Seit Google mit Chrome einen der schnellsten Browser anbieten konnte und Mozilla Firefox eine leistungsfähigere JavaScript-Engine bekommen hat, musste Microsoft bei der Entwicklung von Internet Explorer 8 nachziehen.
Bei den bisherigen Benchmark-Tests wurden die Browser immer einzeln auf ihre Fähigkeiten getestet, zum Beispiel in angepassten Tests, in denen nur die Leistungsfähigkeit JavaScript-Engine geprüft wurde oder die Geschwindigkeit, mit der HTML-Code gerendert wird.
Microsoft hat jetzt einen eigenen Test durchgeführt, bei dem die Zeit, die zum Rendern der 25 meistbesuchten Websites nötig ist, gemessen wurde.

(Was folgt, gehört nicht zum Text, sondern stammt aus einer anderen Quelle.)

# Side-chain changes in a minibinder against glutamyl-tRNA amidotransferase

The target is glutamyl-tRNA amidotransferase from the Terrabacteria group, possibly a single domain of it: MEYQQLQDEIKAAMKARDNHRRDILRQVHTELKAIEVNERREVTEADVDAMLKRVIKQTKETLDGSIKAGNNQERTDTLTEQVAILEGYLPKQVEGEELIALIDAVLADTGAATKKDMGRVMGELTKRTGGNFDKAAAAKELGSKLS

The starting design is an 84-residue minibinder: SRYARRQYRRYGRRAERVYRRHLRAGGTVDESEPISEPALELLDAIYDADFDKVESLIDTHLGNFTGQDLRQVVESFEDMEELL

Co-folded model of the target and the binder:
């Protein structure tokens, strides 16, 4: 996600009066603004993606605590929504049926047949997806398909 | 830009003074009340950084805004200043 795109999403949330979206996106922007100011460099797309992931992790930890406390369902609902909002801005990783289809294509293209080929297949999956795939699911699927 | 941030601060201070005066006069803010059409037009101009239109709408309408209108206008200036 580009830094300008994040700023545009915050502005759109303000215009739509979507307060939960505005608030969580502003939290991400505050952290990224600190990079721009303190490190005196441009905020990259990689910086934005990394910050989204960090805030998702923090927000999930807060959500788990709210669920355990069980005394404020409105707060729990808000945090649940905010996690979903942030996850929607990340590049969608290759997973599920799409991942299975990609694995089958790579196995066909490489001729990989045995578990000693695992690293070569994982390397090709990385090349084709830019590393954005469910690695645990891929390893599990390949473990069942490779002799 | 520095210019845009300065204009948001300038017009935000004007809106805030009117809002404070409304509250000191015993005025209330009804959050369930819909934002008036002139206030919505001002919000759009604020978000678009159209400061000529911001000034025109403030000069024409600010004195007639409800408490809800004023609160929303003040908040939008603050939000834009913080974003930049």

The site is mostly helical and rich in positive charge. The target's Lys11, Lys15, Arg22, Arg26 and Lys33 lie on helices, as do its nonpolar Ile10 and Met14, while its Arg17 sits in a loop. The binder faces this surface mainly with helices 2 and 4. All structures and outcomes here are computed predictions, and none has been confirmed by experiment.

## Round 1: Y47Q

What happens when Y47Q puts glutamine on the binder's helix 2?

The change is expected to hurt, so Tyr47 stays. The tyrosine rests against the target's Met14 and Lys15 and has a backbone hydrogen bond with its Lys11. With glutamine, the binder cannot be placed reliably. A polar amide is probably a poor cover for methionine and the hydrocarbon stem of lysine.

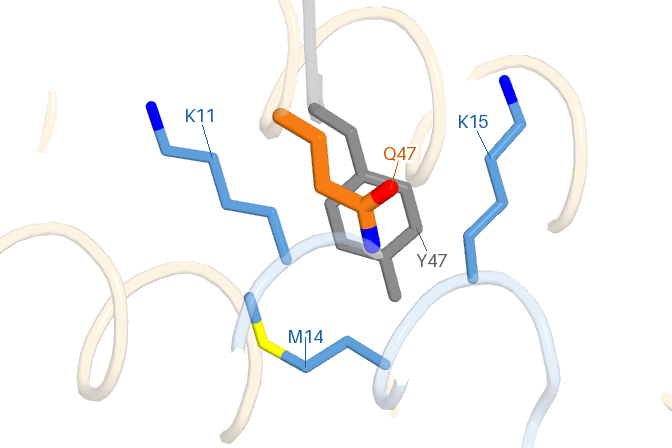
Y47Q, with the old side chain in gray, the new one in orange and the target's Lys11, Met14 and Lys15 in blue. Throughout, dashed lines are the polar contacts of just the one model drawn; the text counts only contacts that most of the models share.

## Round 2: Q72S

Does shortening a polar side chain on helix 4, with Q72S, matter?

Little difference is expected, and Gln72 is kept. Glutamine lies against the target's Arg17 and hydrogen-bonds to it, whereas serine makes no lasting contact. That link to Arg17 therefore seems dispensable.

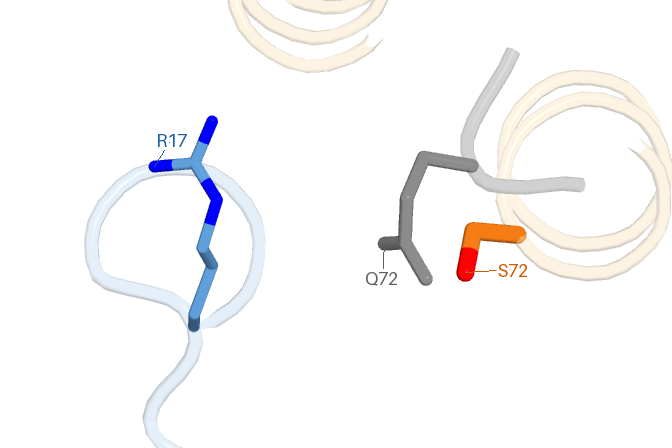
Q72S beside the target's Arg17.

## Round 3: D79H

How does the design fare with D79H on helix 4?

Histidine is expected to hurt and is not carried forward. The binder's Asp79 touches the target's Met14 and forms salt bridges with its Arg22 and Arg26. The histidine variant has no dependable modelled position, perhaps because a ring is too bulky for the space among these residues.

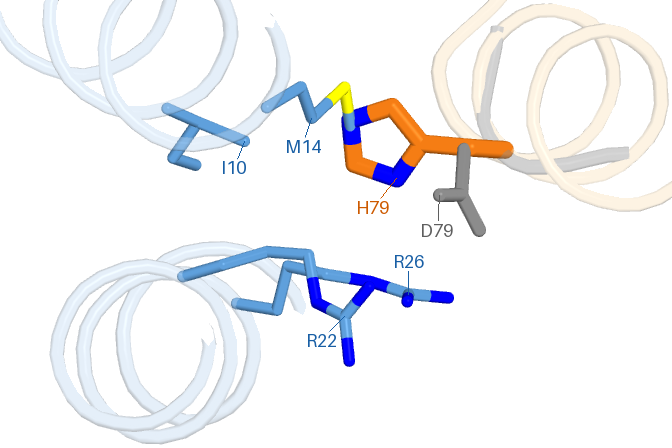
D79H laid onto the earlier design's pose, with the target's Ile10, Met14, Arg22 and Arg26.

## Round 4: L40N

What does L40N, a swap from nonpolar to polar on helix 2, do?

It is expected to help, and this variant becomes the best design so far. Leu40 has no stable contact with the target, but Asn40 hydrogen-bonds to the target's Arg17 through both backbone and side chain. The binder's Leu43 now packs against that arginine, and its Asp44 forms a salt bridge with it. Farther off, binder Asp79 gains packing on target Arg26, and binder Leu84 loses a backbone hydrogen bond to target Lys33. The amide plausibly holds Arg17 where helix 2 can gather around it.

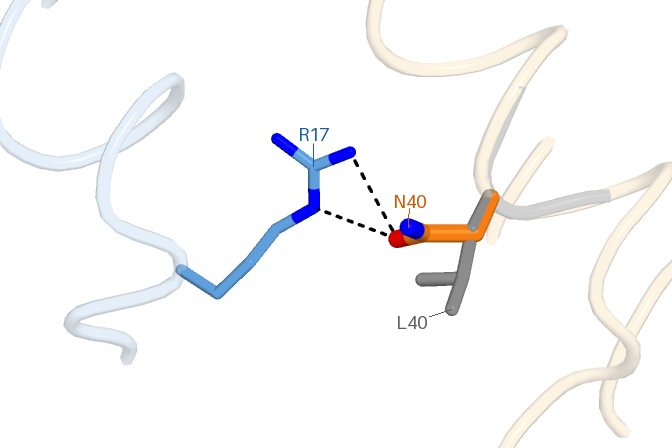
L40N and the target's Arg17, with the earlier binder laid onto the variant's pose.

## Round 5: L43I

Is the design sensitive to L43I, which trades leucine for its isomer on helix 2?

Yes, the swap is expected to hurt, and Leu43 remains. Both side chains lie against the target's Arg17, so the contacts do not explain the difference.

In dem Test konnten die Browser unter realen Bedingungen auf ihre Leistungsfähigkeit getestet werden, Fähigkeiten von JavaScript, HTML- und CSS-Rendering und dem Einbinden von (zwischengespeicherten) Grafiken wurden nicht mehr einzeln getestet:
Nach der Tabelle zeigt Internet Explorer mehr als die Hälfte der am meisten besuchten Websites am schnellsten an, Firefox ist der langsamste.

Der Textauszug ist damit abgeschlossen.